Boy arrives by 'angel' for medical test


The medical options had run out in Ohio for 7-year-old Brandon Bartley, who has a rare bladder disease. But his parents couldn't afford the trip to Baltimore, where doctors hold out hope for a more normal life for him.

Brandon's mother, Deborah, was frantically trying to find a way to get him to Johns Hopkins Hospital when she learned about an organization called The Angel Planes and two pilots willing to shuttle the youth back and forth between Columbus and Baltimore.

"This is a fantastic program," said Brandon's father, Roger, as the Bartleys climbed out of a twin-engine Beechcraft plane yesterday morning at Baltimore County's Martin State Airport. "It was hard trying to find a way to get here. It was too expensive to fly commercial."

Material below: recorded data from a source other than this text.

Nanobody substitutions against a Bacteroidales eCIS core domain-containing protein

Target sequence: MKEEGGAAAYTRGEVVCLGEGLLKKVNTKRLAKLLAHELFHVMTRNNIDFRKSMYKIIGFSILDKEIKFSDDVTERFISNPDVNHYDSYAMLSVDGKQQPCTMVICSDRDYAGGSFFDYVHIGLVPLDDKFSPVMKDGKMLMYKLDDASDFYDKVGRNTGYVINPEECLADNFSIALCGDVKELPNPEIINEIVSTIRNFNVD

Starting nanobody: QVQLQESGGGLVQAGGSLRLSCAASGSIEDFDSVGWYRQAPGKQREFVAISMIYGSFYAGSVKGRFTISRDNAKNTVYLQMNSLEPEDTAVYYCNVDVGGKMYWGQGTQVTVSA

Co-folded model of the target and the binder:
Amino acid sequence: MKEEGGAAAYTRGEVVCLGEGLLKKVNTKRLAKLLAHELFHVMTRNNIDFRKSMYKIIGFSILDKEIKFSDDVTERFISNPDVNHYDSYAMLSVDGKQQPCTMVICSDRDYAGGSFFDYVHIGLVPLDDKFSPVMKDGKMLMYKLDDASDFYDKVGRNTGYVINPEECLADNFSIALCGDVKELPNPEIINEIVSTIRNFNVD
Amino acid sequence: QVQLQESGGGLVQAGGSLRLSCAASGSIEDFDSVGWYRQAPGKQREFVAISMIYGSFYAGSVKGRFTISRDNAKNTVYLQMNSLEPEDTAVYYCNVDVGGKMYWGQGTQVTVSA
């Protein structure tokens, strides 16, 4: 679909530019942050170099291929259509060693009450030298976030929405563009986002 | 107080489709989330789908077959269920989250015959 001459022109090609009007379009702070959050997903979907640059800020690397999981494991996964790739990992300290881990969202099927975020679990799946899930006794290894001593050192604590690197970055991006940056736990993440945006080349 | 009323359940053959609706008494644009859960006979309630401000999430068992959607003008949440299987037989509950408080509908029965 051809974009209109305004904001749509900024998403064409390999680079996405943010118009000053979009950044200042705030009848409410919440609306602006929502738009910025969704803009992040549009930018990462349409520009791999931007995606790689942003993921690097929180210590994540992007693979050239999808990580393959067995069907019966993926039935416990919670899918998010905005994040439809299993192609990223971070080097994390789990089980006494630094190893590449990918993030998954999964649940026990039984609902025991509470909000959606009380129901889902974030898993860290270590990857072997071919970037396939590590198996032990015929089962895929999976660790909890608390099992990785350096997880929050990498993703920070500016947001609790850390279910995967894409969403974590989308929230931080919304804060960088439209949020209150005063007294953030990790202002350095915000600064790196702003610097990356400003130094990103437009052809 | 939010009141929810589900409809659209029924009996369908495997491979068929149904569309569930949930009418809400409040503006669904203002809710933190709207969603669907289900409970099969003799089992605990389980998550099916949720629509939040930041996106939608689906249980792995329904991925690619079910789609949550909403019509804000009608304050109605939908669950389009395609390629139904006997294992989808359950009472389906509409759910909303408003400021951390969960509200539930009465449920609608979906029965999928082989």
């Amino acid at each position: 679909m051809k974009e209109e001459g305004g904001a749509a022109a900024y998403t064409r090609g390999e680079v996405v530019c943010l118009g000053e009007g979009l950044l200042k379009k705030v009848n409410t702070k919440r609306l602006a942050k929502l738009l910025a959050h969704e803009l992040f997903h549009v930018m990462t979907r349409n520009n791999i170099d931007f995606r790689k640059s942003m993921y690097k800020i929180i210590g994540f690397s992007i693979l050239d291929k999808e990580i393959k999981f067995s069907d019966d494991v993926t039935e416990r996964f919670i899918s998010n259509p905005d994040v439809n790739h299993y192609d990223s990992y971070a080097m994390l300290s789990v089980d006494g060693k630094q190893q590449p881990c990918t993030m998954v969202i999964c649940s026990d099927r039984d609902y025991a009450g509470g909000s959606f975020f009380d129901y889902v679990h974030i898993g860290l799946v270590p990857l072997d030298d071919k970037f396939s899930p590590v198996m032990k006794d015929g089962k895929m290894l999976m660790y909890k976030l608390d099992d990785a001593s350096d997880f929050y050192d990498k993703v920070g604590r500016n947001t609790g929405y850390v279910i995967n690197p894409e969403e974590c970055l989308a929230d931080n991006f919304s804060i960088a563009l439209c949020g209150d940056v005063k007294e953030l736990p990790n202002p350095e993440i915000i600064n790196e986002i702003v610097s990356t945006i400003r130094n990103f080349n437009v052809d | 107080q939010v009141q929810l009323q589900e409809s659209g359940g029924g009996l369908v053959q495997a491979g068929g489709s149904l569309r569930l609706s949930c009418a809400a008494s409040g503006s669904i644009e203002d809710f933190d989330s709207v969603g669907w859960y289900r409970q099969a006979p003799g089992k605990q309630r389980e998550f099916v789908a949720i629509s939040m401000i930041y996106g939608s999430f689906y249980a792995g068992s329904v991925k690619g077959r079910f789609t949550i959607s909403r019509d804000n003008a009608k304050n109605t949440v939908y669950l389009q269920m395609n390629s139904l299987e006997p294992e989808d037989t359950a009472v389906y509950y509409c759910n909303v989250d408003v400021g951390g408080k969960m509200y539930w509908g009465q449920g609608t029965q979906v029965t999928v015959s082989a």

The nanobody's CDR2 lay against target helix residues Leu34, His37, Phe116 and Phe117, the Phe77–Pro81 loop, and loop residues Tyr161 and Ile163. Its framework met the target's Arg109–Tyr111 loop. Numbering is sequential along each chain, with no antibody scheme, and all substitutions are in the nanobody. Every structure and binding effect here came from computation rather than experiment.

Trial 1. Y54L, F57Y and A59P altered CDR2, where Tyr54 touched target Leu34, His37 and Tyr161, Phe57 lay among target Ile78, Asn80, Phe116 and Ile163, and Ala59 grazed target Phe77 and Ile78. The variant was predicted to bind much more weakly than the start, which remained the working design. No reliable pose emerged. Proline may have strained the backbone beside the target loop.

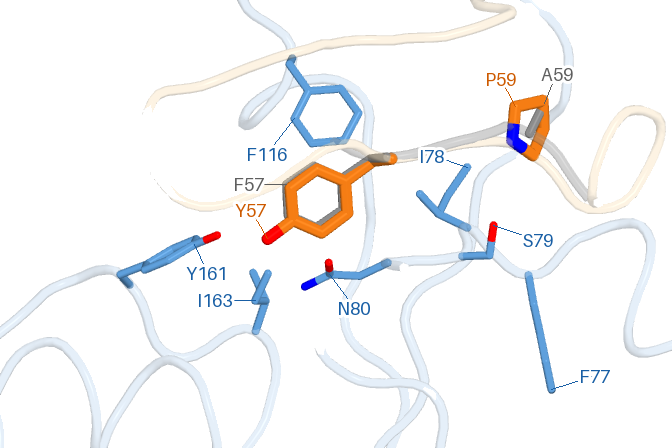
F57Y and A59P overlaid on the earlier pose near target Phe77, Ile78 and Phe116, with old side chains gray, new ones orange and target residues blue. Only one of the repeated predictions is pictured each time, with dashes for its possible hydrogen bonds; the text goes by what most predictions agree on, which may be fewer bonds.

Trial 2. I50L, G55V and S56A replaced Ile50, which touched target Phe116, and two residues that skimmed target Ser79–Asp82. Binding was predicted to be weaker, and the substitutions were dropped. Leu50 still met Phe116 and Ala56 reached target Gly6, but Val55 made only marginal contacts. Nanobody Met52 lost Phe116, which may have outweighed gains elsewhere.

Brandon, quiet but energetic, bounded off the six-seat airplane clutching a teddy bear named Rotey dressed in an aviator vest and scarf, and shyly answered questions in front of television cameras that were there to record his visit.

Yes, he liked the flight. No, he wasn't nervous about his tests tomorrow, which will determine whether he should have the operation that would keep him hospitalized for six to eight weeks.

"Once you've had at least two operations, you get used to it," said Brandon, who has averaged more than one operation a year since birth.

Brandon has bladder exstrophy, which means he cannot hold his urine. The disease strikes about one in every 40,000 live births.

Brandon's father, a used-car salesman, said doctors in Columbus could only offer a few unattractive options, including having the youth wear a bag outside his body to collect the urine. That, Mr. Bartley believed, was not a good solution.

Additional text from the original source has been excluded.